Work to be completed
Below this line are records; write out exactly the lines from the one containing "Close-up of P32->E, with" through the one containing "## E35->A, W36->Y and L42->D", with the pictures left out.

◆ ◆ ◆ ◆

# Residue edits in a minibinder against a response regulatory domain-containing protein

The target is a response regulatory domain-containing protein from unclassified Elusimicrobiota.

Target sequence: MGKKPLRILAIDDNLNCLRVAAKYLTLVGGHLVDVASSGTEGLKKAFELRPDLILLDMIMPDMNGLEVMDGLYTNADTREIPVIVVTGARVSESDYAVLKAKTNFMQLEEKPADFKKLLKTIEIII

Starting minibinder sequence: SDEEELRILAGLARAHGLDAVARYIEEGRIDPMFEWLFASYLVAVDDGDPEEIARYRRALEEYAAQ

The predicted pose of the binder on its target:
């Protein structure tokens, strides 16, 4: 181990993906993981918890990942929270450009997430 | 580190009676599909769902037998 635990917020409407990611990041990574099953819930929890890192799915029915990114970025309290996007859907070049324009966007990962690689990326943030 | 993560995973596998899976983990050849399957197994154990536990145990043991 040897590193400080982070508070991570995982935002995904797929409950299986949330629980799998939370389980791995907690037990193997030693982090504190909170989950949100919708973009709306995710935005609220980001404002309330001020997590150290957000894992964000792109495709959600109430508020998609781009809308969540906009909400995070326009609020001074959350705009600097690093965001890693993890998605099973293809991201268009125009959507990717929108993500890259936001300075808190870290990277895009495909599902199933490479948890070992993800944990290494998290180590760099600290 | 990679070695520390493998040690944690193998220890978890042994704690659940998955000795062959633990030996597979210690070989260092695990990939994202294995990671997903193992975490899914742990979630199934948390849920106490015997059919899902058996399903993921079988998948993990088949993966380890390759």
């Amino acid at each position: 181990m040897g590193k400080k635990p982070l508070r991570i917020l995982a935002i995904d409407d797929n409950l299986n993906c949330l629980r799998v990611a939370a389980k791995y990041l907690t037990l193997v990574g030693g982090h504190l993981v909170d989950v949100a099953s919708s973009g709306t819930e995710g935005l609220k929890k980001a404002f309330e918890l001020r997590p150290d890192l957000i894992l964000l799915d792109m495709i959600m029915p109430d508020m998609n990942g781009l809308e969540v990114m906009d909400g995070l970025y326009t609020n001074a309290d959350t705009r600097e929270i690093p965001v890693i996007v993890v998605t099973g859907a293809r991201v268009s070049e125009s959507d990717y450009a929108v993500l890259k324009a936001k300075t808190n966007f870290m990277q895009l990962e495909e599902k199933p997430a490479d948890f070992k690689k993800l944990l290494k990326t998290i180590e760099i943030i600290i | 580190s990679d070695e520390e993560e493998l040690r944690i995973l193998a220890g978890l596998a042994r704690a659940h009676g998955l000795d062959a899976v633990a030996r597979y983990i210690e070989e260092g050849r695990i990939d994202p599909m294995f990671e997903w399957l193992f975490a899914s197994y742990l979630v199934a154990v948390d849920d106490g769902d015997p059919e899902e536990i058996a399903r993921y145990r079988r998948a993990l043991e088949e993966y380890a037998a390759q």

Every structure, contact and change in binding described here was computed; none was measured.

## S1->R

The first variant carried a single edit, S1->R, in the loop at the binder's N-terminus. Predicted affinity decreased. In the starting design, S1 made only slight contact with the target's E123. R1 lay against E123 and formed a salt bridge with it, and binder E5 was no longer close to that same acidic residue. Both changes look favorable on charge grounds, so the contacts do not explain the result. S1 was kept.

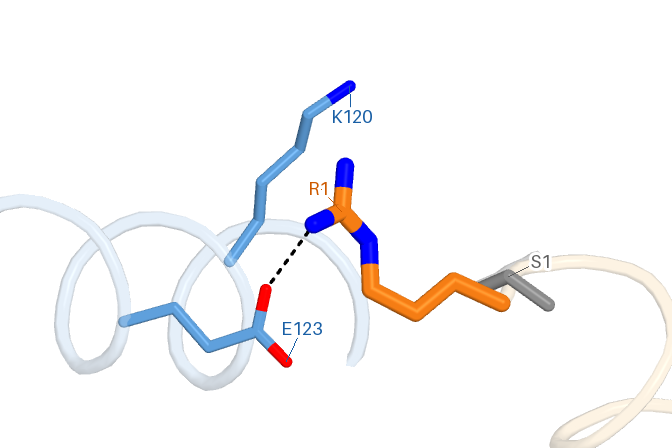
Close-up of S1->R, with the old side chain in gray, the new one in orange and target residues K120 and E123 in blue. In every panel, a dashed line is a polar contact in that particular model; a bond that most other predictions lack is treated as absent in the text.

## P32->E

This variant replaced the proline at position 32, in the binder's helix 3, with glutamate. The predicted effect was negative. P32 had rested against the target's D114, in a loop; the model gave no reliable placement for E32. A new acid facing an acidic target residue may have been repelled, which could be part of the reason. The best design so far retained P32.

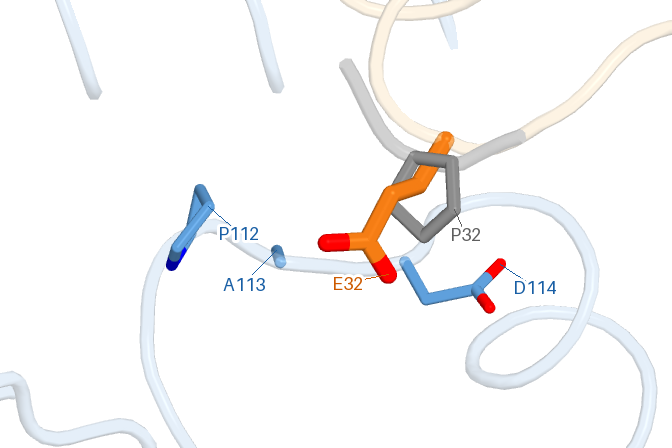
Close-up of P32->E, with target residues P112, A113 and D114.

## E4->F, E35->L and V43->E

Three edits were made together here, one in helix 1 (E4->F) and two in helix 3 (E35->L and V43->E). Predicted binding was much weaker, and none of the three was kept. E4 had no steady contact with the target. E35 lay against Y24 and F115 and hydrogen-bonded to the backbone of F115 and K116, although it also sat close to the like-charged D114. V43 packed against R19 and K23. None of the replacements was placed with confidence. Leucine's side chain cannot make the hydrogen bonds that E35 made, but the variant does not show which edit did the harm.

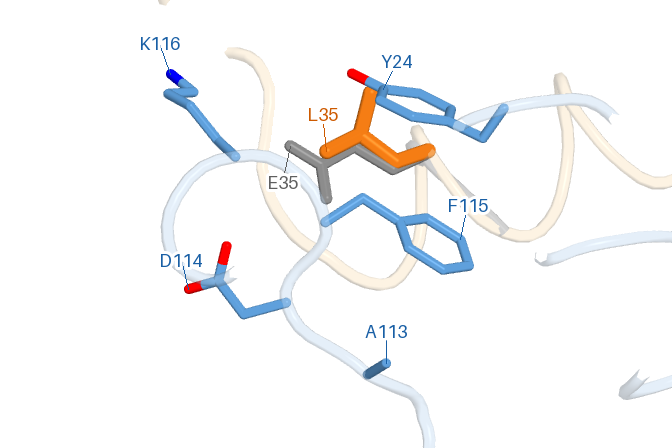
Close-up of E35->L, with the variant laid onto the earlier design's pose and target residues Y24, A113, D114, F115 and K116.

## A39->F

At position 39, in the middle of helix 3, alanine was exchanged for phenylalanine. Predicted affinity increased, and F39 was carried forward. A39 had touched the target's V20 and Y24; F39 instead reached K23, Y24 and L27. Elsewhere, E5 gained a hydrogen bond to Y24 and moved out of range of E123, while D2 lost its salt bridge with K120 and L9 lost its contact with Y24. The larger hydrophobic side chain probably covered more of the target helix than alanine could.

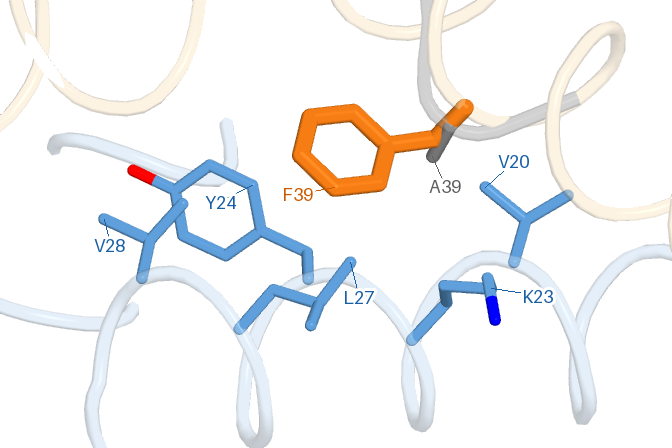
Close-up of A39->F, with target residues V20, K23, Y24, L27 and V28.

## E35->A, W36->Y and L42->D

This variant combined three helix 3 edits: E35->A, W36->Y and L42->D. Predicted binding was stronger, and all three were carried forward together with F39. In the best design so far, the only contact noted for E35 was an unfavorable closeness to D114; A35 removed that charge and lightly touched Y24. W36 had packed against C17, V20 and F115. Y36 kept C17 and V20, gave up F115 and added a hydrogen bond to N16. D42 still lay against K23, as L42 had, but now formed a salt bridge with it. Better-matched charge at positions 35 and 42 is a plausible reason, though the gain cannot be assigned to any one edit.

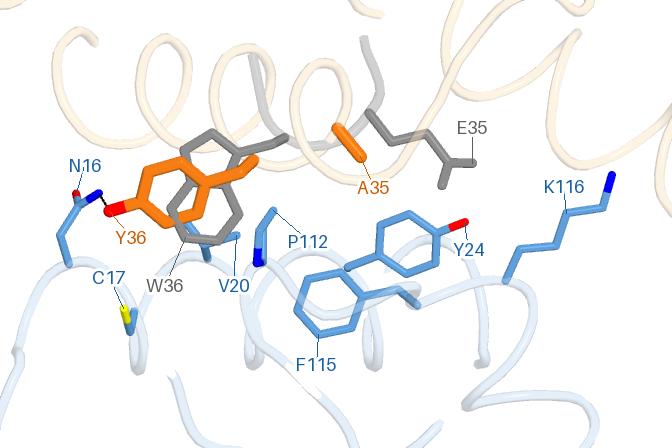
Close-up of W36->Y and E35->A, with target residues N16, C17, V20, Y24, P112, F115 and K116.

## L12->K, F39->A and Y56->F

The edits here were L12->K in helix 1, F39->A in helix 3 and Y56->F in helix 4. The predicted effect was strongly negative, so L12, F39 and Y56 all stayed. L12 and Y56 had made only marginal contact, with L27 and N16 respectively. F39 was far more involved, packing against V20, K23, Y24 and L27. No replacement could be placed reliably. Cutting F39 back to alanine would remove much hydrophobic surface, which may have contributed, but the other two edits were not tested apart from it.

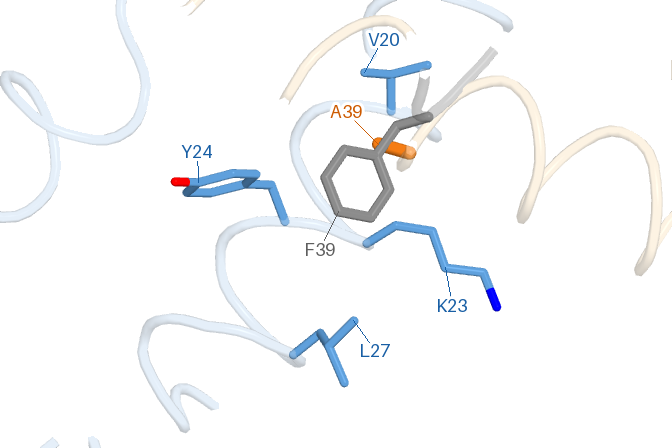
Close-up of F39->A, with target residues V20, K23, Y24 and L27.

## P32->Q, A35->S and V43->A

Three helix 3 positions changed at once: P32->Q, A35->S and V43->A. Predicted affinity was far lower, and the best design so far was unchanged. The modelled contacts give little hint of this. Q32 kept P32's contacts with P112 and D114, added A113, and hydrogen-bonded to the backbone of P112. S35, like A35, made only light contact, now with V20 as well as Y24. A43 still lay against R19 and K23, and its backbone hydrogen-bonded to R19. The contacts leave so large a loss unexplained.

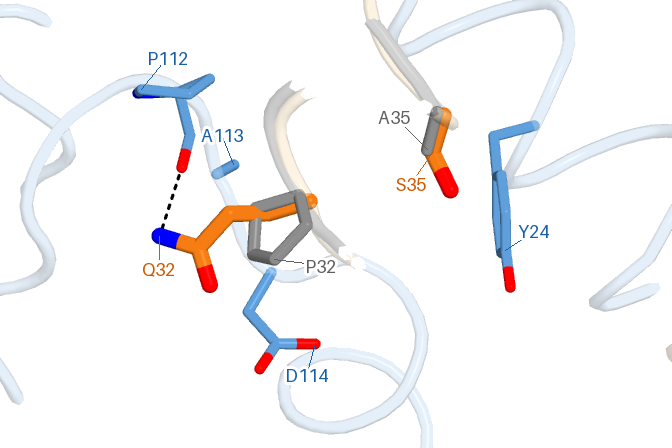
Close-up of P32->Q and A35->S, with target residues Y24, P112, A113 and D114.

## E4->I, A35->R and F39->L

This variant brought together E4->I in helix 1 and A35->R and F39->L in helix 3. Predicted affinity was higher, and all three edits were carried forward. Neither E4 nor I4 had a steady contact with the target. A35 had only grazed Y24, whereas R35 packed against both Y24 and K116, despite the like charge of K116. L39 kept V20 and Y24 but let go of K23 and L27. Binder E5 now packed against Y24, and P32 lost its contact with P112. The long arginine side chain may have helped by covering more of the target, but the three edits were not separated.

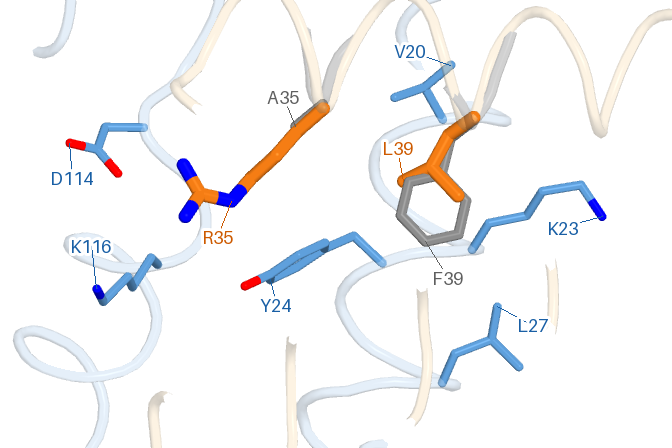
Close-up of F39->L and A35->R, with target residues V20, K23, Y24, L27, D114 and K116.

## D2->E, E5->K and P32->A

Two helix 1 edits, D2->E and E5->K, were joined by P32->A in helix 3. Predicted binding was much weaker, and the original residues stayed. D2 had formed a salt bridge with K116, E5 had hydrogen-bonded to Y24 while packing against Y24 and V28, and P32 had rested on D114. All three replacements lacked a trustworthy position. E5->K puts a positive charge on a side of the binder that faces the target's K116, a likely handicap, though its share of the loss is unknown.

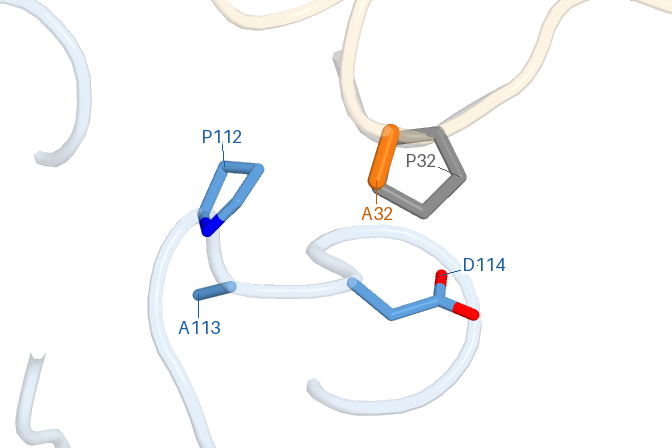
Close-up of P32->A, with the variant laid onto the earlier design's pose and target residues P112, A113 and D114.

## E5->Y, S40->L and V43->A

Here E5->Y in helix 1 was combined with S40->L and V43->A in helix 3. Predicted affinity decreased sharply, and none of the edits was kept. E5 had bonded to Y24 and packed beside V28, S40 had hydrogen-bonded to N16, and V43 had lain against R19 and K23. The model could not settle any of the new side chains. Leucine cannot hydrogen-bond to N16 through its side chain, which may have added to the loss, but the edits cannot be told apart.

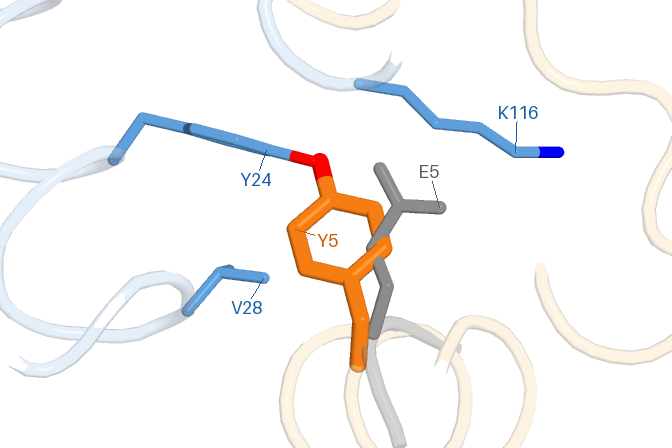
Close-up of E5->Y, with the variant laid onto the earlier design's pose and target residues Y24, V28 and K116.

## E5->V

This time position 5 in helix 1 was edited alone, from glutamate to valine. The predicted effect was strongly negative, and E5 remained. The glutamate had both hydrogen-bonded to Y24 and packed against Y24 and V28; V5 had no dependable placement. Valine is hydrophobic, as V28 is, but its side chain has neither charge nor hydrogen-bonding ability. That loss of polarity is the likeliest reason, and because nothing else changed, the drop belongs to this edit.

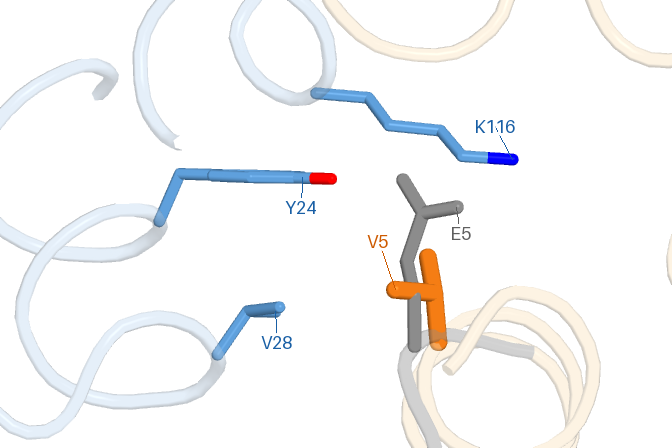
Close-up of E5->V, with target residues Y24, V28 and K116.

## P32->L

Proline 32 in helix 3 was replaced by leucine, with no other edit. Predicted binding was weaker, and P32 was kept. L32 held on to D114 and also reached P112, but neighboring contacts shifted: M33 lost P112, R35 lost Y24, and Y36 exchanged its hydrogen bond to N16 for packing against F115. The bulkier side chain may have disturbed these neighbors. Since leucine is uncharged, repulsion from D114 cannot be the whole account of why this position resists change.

◆ ◆ ◆ ◆

Exercise result
Close-up of P32->E, with target residues P112, A113 and D114.

## E4->F, E35->L and V43->E

Three edits were made together here, one in helix 1 (E4->F) and two in helix 3 (E35->L and V43->E). Predicted binding was much weaker, and none of the three was kept. E4 had no steady contact with the target. E35 lay against Y24 and F115 and hydrogen-bonded to the backbone of F115 and K116, although it also sat close to the like-charged D114. V43 packed against R19 and K23. None of the replacements was placed with confidence. Leucine's side chain cannot make the hydrogen bonds that E35 made, but the variant does not show which edit did the harm.

Close-up of E35->L, with the variant laid onto the earlier design's pose and target residues Y24, A113, D114, F115 and K116.

## A39->F

At position 39, in the middle of helix 3, alanine was exchanged for phenylalanine. Predicted affinity increased, and F39 was carried forward. A39 had touched the target's V20 and Y24; F39 instead reached K23, Y24 and L27. Elsewhere, E5 gained a hydrogen bond to Y24 and moved out of range of E123, while D2 lost its salt bridge with K120 and L9 lost its contact with Y24. The larger hydrophobic side chain probably covered more of the target helix than alanine could.

Close-up of A39->F, with target residues V20, K23, Y24, L27 and V28.

## E35->A, W36->Y and L42->D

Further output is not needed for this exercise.